И, конечно же, прежде всего, ненавидели друг друга!

С одним из Пушкиных мне все же удалось разговориться. Я сразу постарался успокоить его, заявив, что я — человек здесь случайный и к великим не принадлежу. Хотя поэзию чрезвычайно ценю.

— Какую? — прищурился он.

— Именно пушкинскую, — ответил я, — самую настоящую!

— Значит, мою, — заключил он уверенно. — Ну, а этого самозванца, — он указал на другого гения, спящего, густо похрапывающего в углу, — ты не слушай. Все, что у него есть лучшего, он просто крадет. Он, к примеру, тяпнул у меня „Пиковую даму" и не признается. Я уж лупил его за это…

Читая эти строки, вы, вероятно, можете подивиться тому, что в недрах Сибири, в этой дикой глуши, так много людей, знающих поэзию, любящих ее, вообще как-то приобщенных к литературе… Но удивляться здесь, в сущности, нечему. Нельзя забывать, что Сибирь — страна особая, необычная. Это страна ссыльных интеллигентов! За время царствования династии Романовых, например, в Сибирь ушло несколько сотен российских дворян. Туда, год за годом, брели по этапу опальные заговорщики, франкмасоны, религиозные сектанты, а затем просветители. А вслед за ними декабристы. Потом последовала новая, гораздо более мощная волна, порожденная пролетарской революцией. В сталинский период количество ссыльных интеллигентов исчислялось уже не сотнями, а тысячами… И все они оседали в Сибири надолго, обзаводились семьями. И, естественно, оставляли в этой глуши какие-то свои следы. Один из таких следов — любовь к книгам, к чтению…

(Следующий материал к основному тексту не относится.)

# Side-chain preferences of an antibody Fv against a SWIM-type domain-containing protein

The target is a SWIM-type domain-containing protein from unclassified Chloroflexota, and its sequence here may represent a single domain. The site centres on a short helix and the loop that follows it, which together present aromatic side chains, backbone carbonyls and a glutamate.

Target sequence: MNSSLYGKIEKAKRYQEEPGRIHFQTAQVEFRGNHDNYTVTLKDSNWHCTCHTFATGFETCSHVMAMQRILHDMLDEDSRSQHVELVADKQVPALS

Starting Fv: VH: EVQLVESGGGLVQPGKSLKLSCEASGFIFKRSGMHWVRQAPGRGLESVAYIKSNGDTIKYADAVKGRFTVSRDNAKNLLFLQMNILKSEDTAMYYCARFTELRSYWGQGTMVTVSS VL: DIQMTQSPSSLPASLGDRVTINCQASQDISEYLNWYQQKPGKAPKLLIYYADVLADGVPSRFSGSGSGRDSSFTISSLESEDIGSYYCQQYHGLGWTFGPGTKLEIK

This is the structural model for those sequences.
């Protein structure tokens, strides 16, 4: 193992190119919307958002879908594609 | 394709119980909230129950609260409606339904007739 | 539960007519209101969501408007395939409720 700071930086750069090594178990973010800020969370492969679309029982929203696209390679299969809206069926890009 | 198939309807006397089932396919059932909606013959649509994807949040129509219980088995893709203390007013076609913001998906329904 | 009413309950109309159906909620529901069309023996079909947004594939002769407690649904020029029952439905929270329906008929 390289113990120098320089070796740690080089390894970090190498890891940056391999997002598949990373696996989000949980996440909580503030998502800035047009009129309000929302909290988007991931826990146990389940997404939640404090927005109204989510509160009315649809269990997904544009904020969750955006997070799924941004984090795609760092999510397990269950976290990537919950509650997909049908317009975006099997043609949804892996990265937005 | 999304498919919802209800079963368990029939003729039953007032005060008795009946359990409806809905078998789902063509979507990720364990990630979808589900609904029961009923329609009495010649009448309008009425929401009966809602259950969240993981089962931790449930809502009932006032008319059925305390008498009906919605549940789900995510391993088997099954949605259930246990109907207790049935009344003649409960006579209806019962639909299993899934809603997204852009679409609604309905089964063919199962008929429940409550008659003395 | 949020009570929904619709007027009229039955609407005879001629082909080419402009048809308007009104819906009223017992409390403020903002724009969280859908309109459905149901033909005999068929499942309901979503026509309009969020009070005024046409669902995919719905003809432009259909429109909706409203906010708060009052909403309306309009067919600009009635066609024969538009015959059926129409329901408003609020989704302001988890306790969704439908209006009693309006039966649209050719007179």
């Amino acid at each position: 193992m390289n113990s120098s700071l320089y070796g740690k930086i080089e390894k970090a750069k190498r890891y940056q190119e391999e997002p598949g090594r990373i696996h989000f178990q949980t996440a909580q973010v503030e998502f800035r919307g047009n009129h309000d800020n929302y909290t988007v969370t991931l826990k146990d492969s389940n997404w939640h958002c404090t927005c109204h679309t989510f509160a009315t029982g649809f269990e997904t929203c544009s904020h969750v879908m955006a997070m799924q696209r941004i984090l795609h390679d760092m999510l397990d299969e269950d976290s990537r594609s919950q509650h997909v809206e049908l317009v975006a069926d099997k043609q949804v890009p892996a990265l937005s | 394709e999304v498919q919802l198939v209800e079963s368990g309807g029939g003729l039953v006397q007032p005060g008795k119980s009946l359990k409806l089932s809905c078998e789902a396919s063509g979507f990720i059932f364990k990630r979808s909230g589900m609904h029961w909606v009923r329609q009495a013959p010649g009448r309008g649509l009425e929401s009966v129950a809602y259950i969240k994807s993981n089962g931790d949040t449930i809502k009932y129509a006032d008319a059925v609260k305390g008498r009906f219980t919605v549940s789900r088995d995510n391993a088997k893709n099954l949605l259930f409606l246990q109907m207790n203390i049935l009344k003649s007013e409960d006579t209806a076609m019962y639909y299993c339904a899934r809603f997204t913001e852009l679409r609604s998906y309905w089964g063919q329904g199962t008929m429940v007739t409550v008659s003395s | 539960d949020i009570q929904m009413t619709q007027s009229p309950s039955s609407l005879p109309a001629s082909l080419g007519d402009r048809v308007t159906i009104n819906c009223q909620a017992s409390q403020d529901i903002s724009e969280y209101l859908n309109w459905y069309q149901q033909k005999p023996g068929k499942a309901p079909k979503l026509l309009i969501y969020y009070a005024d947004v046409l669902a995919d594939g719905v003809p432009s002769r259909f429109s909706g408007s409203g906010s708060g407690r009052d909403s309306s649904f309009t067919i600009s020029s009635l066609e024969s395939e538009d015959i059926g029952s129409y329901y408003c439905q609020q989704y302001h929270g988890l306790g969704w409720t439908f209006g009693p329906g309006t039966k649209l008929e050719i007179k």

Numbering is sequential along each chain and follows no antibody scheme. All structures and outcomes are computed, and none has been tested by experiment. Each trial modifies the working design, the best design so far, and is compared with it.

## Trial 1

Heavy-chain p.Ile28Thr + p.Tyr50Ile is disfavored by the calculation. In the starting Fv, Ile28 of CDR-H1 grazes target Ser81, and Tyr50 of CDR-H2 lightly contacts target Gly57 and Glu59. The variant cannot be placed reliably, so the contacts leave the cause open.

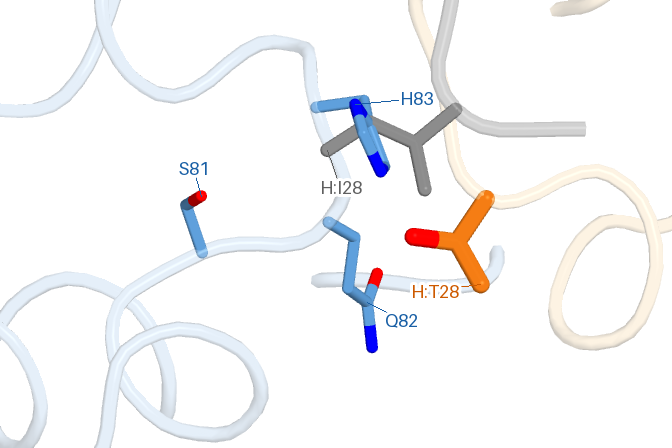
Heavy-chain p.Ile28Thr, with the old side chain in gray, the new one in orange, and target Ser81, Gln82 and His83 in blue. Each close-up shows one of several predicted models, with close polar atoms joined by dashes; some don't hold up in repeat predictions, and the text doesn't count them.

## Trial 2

Но есть и оборотная сторона медали. Любовь к чтению — важный элемент культуры, но все же недостаточный. Монтень говорил: „вся беда — от полуобразованности". И это очень верно! Ведь полуобразованный человек — как правило — это человек, лишенный всяких корней. Он никто. По определению Монтеня, „он уже не крестьянин и еще — не философ". Отравленный беспорядочным чтением и не получивший правильного образования, он мечется и плутает; что-то ищет и не знает — что… И если к этому еще добавить традиционный идиотизм захолустной российской жизни, то тут и впрямь нетрудно свихнуться и угодить в тринадцатую палату. Или же — к меланхоликам…

Впрочем, попасть туда можно и при других обстоятельствах и с любым дипломом… Но мы рассматриваем сейчас самый простой вариант.